Just a second, I want to send a tweet about The Reformation…
I have just emerged from a week spent in an 11th Century castle in Tuscany with friends and family (my wife, their family, which is fine).
What made the week so interesting was that there was no Internet in the castle.
(And no air conditioning either – which was fine, as the thick stone walls didn’t need any).
Each morning, we emerged into the large, enclosed courtyard for breakfast (before heading to the pool – all was not SO medieval).
Yet even in the early morning, I was able to get some sense of what life was like in the 12th Century, when the place was built and humming along – so to speak.
He castle had a lot of the original features – massive stone walls, a tower, a dungeon (where the kids watched videos, which worked out quite well. A different kind of torture – you WILLÂ watch Spongebob Squarepants again for the 40th time! …. IÂ confess…), and a chapel.

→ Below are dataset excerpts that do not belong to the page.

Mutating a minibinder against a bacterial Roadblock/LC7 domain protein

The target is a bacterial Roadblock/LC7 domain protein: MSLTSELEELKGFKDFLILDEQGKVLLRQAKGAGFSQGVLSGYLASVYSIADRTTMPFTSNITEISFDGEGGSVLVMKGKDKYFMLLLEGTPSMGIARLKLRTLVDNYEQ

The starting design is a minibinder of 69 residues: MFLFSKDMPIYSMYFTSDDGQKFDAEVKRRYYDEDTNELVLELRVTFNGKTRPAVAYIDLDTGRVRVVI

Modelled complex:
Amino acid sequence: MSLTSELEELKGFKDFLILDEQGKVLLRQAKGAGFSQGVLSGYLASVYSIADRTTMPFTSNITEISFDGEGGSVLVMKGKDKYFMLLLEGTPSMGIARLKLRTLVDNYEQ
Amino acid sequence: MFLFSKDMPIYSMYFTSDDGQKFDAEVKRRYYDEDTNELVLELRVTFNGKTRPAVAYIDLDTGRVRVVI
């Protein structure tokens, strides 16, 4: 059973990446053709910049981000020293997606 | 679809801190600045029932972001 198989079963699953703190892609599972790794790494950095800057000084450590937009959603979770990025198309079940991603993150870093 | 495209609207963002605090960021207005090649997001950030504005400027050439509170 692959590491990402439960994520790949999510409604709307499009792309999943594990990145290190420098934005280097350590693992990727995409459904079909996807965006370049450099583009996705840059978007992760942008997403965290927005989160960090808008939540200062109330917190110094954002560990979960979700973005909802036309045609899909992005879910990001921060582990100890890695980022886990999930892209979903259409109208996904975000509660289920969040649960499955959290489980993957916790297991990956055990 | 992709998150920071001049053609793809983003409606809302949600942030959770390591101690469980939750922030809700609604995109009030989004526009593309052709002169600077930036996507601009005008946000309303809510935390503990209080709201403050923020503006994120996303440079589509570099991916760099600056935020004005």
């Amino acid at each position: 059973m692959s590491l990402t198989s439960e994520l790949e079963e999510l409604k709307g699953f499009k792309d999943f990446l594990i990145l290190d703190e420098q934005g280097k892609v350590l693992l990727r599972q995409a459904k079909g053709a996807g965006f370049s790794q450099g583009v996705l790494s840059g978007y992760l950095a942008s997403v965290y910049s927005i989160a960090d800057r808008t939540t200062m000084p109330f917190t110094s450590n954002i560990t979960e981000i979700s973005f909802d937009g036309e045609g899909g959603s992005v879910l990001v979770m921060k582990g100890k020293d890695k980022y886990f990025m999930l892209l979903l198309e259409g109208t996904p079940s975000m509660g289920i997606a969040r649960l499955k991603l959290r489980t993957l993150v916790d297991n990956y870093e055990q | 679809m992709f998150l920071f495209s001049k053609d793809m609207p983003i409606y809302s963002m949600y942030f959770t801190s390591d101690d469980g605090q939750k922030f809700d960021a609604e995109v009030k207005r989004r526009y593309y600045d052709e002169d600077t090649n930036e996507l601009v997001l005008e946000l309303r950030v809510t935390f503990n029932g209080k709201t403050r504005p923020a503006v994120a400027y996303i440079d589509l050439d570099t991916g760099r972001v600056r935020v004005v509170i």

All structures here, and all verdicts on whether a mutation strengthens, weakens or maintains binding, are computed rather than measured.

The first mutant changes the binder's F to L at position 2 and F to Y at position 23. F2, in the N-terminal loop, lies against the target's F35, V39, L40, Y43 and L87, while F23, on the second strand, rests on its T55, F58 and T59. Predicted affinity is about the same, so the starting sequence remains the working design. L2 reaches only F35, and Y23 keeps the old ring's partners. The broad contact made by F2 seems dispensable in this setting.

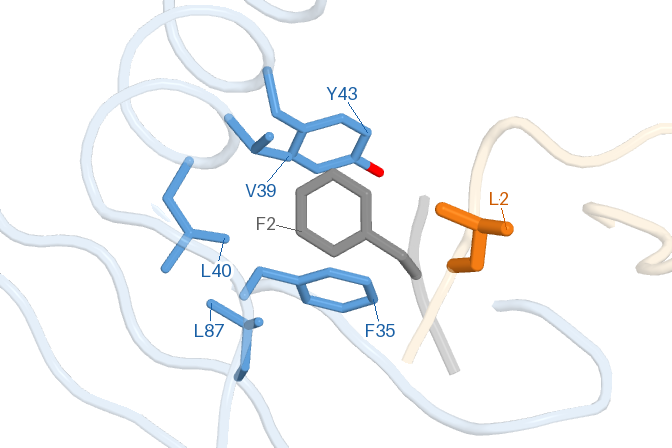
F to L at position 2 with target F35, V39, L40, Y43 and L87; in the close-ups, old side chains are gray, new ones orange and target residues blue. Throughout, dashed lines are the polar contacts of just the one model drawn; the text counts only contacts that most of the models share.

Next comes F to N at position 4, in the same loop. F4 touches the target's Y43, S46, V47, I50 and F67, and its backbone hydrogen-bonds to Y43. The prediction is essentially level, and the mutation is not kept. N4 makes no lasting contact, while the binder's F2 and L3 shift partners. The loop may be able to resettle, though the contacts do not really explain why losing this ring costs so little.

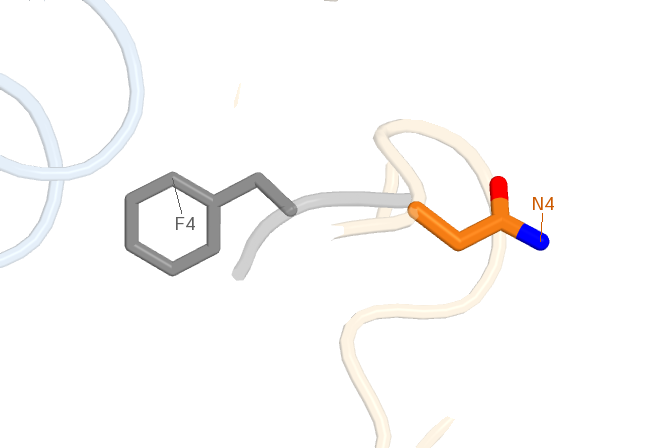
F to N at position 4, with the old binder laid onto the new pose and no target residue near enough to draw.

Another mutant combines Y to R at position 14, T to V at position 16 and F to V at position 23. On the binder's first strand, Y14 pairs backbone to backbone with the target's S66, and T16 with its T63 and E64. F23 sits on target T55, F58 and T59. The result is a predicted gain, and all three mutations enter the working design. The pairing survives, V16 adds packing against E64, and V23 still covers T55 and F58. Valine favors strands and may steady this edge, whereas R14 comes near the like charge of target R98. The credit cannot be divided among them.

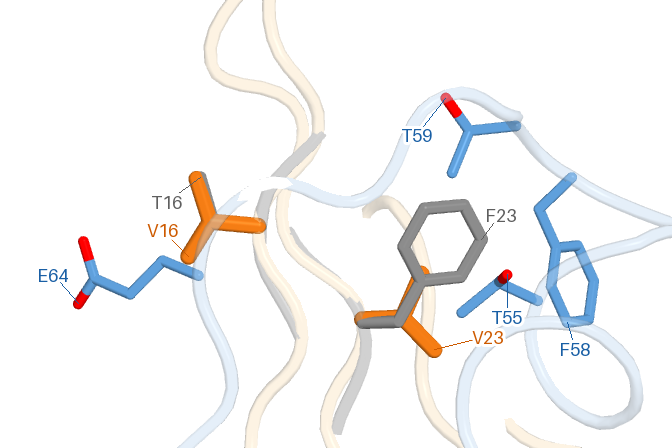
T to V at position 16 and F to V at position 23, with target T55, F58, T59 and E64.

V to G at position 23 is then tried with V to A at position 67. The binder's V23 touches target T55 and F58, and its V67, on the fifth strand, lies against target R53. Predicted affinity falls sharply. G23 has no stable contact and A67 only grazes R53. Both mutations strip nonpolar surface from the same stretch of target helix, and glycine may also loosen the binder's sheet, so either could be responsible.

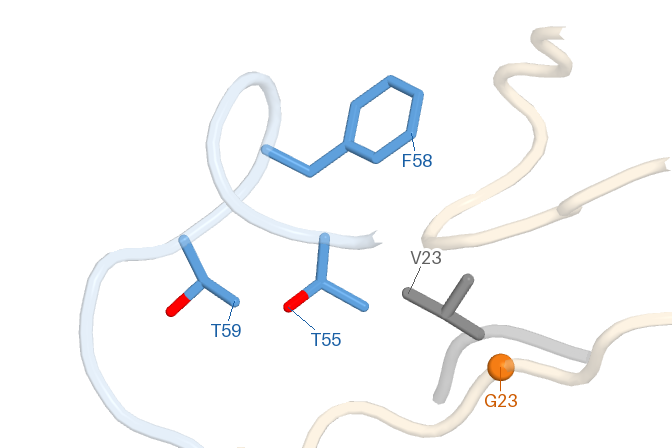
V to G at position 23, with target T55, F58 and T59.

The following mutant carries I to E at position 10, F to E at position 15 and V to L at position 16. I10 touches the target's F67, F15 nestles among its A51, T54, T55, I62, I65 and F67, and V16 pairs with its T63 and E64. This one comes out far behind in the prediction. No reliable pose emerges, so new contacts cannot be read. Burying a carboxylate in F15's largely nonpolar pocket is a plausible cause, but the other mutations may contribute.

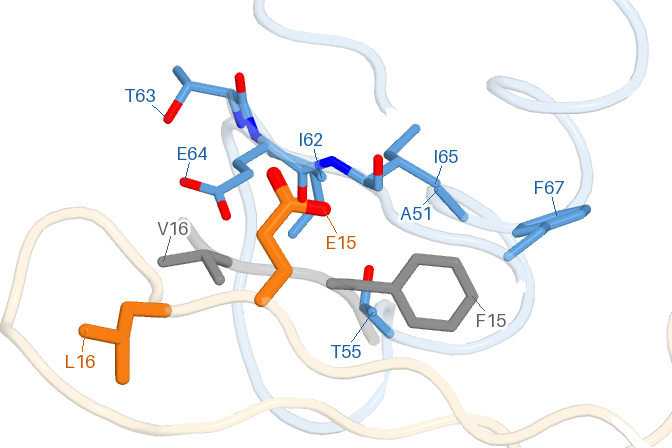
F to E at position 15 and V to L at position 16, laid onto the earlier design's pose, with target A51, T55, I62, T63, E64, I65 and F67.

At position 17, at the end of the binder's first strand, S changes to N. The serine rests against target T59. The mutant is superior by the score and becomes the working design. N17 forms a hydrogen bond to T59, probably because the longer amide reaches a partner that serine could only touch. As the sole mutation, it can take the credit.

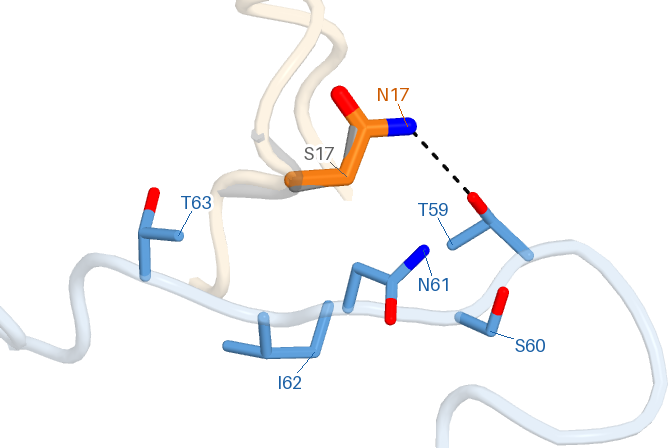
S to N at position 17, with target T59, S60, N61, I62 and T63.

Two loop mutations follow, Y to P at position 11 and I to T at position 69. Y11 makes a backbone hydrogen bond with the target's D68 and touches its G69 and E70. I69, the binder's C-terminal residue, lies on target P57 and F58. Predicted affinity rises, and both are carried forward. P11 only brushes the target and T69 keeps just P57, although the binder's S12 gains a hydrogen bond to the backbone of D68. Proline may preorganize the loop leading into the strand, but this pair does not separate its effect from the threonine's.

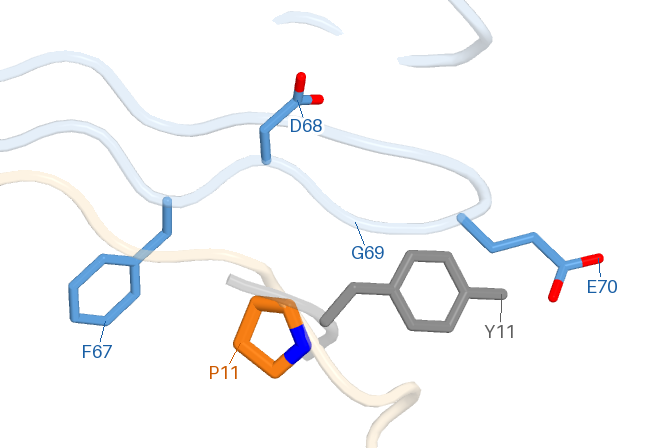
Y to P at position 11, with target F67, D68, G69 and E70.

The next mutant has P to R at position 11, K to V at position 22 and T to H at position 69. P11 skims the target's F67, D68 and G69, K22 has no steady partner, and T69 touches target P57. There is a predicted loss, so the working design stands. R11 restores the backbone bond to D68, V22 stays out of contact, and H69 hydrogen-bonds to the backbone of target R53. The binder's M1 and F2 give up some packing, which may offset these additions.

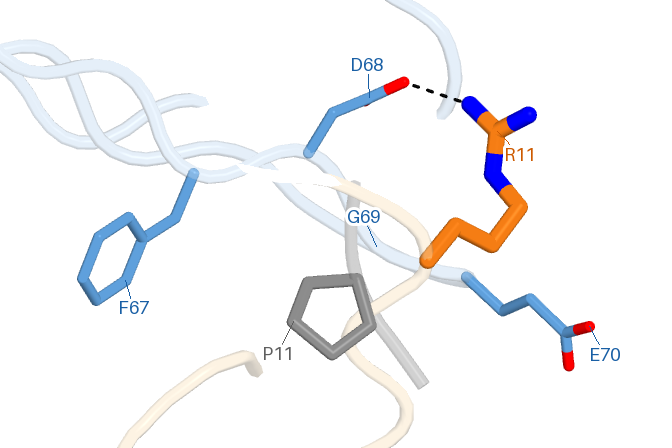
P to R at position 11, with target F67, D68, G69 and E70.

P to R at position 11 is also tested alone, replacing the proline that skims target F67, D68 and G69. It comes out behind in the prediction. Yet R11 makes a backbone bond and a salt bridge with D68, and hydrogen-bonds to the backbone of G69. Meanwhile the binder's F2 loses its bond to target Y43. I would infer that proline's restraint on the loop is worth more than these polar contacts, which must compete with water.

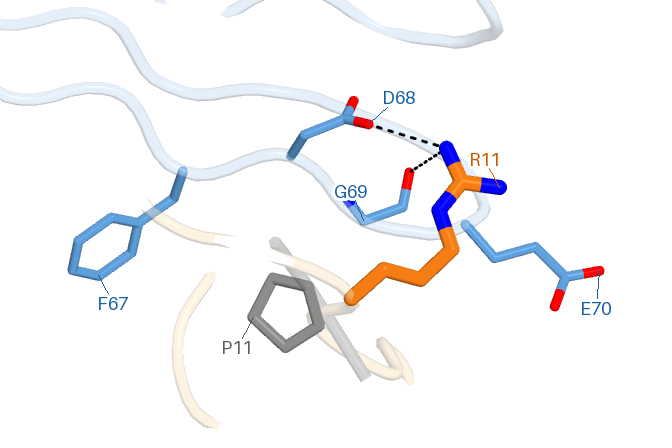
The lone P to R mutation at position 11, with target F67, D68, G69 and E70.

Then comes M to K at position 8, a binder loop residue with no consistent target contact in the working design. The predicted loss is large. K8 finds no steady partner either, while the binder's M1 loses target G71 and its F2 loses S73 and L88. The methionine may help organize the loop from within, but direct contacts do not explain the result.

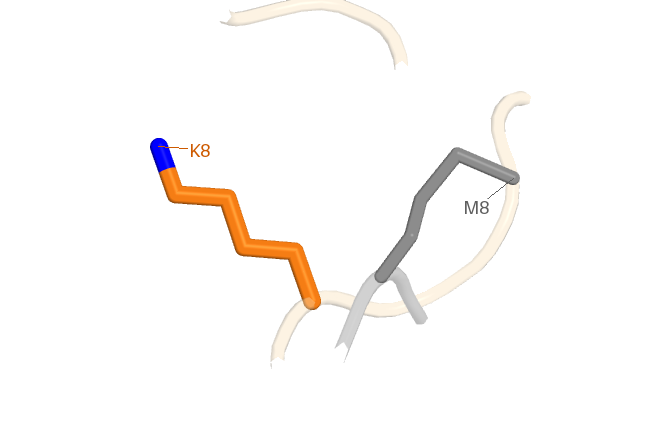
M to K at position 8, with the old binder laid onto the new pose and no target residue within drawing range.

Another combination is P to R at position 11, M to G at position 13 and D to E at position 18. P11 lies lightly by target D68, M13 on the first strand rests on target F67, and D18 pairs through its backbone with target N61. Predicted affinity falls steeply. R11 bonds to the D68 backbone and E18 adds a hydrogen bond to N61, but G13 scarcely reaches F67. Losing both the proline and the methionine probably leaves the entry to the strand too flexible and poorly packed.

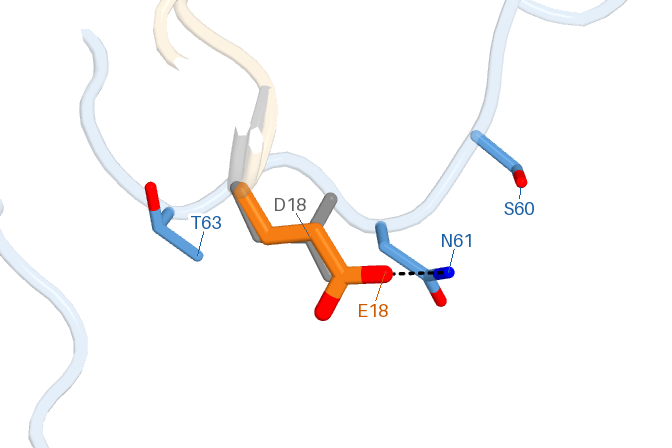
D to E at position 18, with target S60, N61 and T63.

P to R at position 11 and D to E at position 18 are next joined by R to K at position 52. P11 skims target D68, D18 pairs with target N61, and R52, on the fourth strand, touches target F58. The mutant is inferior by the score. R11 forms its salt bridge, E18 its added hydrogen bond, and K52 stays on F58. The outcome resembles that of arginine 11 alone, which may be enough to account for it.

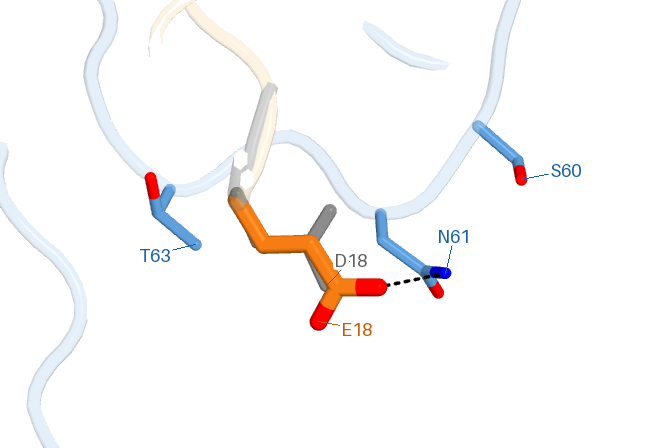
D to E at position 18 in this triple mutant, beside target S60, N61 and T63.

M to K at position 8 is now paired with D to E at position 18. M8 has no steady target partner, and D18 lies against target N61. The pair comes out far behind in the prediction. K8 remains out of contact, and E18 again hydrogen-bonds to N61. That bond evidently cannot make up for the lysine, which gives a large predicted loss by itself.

I found the chapel the most interesting.
Of the entire castle (save the dungeon and Spongebob), this was the only place that had any semblance of ‘media’ in it, albeit it, media from the 12th Century.
And what was that media?
A few religious paintings, a bit of religious statuary and a stained glass window.
Also a massive bible on a stand.
That was pretty much it for media in the 12th Century.
Of course, the population was illiterate, and so the paintings and statues and the window were the only way they could be told a story.
In this case, it was the same story, repeated with endless variations.
The Story of Jesus.
Conception, Birth, Ministry, Death, Resurrection.
Like 5 episodes of The Sopranos, this tale was repeated over and over and over and over in a wide variety of media.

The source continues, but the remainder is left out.